6. Drastically over think the effect knocking the bees asunder will have on them. Do it half heartedly.
7. Shake the roughly half the intended bees into the hive. Marvel at your inefficiency.
8. Slowly replace all the frames except one. It's pretty easy because you didn't pour living creatures into a wooden box very well. Realize you're okay with that.
9. Try to hang the queen cage between the frames and promptly drop her into the body of the hive, which is getting more full of bees as they orient themselves to her pheromones. Get heckled by your husband, then encouraged by Happy who is also busy solving your problem.

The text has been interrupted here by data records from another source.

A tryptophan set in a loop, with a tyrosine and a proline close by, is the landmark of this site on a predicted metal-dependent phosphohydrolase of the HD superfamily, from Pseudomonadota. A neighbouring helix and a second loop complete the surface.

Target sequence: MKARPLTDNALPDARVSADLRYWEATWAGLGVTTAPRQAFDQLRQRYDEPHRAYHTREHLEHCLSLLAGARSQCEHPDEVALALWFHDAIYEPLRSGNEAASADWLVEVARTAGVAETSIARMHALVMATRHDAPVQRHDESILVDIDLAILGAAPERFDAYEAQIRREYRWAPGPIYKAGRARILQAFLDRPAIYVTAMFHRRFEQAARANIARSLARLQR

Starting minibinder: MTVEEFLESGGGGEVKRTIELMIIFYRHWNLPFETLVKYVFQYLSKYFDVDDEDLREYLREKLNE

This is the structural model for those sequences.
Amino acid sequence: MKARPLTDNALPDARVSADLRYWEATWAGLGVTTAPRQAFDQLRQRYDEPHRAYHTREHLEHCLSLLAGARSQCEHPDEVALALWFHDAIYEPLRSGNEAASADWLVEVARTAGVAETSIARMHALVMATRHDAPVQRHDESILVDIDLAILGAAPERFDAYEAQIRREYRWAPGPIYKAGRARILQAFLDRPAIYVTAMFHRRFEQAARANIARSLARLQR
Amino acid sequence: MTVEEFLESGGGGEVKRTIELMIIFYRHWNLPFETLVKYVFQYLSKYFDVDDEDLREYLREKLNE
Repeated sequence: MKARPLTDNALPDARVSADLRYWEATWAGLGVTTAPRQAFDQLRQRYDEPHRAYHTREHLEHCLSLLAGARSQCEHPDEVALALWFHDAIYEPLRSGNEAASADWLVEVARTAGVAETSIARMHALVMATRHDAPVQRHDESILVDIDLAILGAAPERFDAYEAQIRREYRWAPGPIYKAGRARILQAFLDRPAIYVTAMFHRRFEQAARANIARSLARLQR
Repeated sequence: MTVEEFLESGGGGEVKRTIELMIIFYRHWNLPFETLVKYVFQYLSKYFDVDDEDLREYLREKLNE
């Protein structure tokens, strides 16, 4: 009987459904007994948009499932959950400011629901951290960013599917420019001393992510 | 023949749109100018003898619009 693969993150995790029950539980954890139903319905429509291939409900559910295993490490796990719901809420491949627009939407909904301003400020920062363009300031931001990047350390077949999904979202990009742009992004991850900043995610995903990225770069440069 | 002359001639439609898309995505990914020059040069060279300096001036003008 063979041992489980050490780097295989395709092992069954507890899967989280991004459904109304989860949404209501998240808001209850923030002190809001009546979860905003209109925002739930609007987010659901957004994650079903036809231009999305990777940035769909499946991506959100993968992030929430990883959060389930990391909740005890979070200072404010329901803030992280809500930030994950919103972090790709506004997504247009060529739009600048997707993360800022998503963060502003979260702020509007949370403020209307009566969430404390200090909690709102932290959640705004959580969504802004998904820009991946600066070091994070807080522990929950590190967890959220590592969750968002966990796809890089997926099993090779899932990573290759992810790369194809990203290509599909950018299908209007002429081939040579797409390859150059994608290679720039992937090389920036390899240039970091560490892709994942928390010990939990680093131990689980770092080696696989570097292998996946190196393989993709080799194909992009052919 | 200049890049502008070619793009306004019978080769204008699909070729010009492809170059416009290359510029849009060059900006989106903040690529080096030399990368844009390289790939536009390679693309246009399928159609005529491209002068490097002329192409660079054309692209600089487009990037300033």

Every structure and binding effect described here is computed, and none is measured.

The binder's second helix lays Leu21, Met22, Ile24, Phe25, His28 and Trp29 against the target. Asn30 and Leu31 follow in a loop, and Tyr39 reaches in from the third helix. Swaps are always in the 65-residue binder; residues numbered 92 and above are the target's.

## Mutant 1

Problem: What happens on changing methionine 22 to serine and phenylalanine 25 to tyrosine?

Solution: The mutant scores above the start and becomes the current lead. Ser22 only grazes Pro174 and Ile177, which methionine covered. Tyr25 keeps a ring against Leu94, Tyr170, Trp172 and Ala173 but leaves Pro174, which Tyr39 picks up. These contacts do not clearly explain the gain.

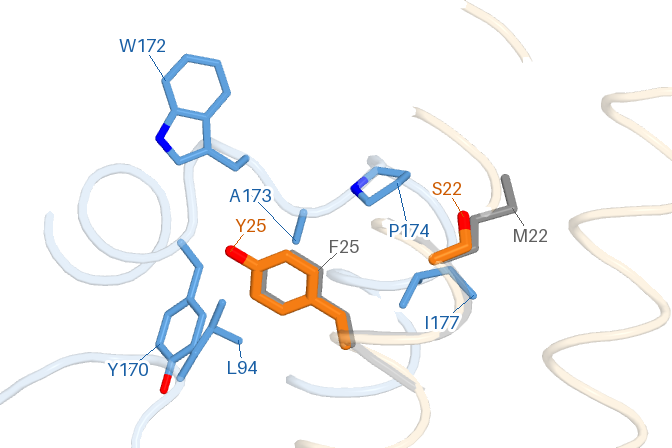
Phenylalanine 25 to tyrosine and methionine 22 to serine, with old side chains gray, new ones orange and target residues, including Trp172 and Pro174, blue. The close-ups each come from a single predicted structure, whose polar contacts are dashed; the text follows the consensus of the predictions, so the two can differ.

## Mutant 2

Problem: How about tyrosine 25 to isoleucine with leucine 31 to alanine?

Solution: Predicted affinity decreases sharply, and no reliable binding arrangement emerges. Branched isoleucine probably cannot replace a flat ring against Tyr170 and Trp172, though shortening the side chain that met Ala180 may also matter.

10. Thank the stars for Happy.
11. Slowly put your hand into the narrow space between the frames as if you were playing a sudden death round of "Operation."
12. Get her Highness situated. Moronically put the inside cover/feeder board on upside down , ensuring you will make a mess of things in about three days. Set up two jars of trusted honey, and the top box. Coax each bee out of the space before replacing the lid, because each lady counts.

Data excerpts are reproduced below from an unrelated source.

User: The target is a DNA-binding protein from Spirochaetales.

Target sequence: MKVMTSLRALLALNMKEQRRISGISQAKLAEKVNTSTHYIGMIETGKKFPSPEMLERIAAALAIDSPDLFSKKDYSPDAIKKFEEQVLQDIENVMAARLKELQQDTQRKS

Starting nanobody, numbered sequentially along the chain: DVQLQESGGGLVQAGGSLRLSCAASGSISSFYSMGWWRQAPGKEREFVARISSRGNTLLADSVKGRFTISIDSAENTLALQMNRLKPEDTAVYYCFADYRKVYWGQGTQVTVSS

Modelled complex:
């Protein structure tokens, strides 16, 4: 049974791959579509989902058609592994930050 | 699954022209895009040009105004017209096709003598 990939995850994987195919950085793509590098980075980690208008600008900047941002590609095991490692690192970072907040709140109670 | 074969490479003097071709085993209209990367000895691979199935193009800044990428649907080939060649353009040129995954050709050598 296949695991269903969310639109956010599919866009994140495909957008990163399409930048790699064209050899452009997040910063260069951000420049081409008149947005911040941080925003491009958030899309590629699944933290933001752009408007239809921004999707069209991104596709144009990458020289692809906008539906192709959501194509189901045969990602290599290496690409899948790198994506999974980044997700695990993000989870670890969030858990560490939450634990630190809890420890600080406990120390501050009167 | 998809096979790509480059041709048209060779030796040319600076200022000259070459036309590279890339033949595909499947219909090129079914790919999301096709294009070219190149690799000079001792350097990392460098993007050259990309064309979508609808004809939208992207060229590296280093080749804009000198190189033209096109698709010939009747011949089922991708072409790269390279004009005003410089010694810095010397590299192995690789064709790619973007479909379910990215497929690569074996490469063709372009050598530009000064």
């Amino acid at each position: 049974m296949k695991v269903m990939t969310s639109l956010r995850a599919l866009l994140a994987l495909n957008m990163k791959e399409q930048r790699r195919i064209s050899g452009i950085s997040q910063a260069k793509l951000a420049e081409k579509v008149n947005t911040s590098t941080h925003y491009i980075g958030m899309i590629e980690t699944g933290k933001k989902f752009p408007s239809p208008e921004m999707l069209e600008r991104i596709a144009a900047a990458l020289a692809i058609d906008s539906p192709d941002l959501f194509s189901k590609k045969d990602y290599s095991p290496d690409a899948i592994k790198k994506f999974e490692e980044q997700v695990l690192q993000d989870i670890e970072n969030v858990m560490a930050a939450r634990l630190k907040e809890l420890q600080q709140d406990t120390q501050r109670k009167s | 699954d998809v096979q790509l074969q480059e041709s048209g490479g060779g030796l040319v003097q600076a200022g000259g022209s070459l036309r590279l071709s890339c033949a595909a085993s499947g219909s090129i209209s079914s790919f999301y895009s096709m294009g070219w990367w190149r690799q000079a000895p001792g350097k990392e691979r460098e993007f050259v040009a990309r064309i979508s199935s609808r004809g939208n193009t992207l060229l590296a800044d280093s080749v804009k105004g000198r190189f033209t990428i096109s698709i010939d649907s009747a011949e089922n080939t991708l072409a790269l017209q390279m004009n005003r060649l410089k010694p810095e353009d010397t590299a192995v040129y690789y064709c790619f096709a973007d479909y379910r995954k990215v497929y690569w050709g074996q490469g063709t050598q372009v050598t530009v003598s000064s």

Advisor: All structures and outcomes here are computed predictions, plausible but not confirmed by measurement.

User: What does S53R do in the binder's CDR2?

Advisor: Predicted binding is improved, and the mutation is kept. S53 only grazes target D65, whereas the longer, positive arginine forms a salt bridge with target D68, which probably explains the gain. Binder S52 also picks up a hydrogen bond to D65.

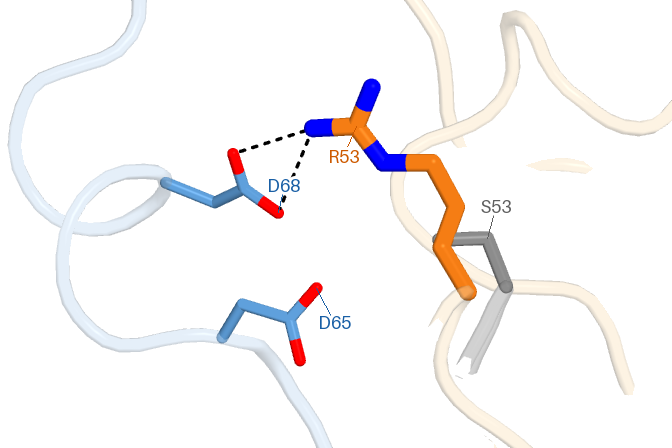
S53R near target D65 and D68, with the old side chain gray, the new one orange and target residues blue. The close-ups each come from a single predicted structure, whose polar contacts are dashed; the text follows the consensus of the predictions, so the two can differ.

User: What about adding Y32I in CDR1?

13. Use a discarded chicken coop door propped from the package box to the landing board and stand amazed as the bees walk up the gangplank into their convincing new home.
14. Wish you could do it again.
We all come into this world wayfaring. For a lucky few, the call of their heart is early known. Others (most of us) paddle a windless sea through a pathless void well past our twenties. Only patience shows us that we've been moving on an invisible current.
Everything is colored by encounters with Wild, Rouge Life these days. It overflows with surprises. It is love and love again.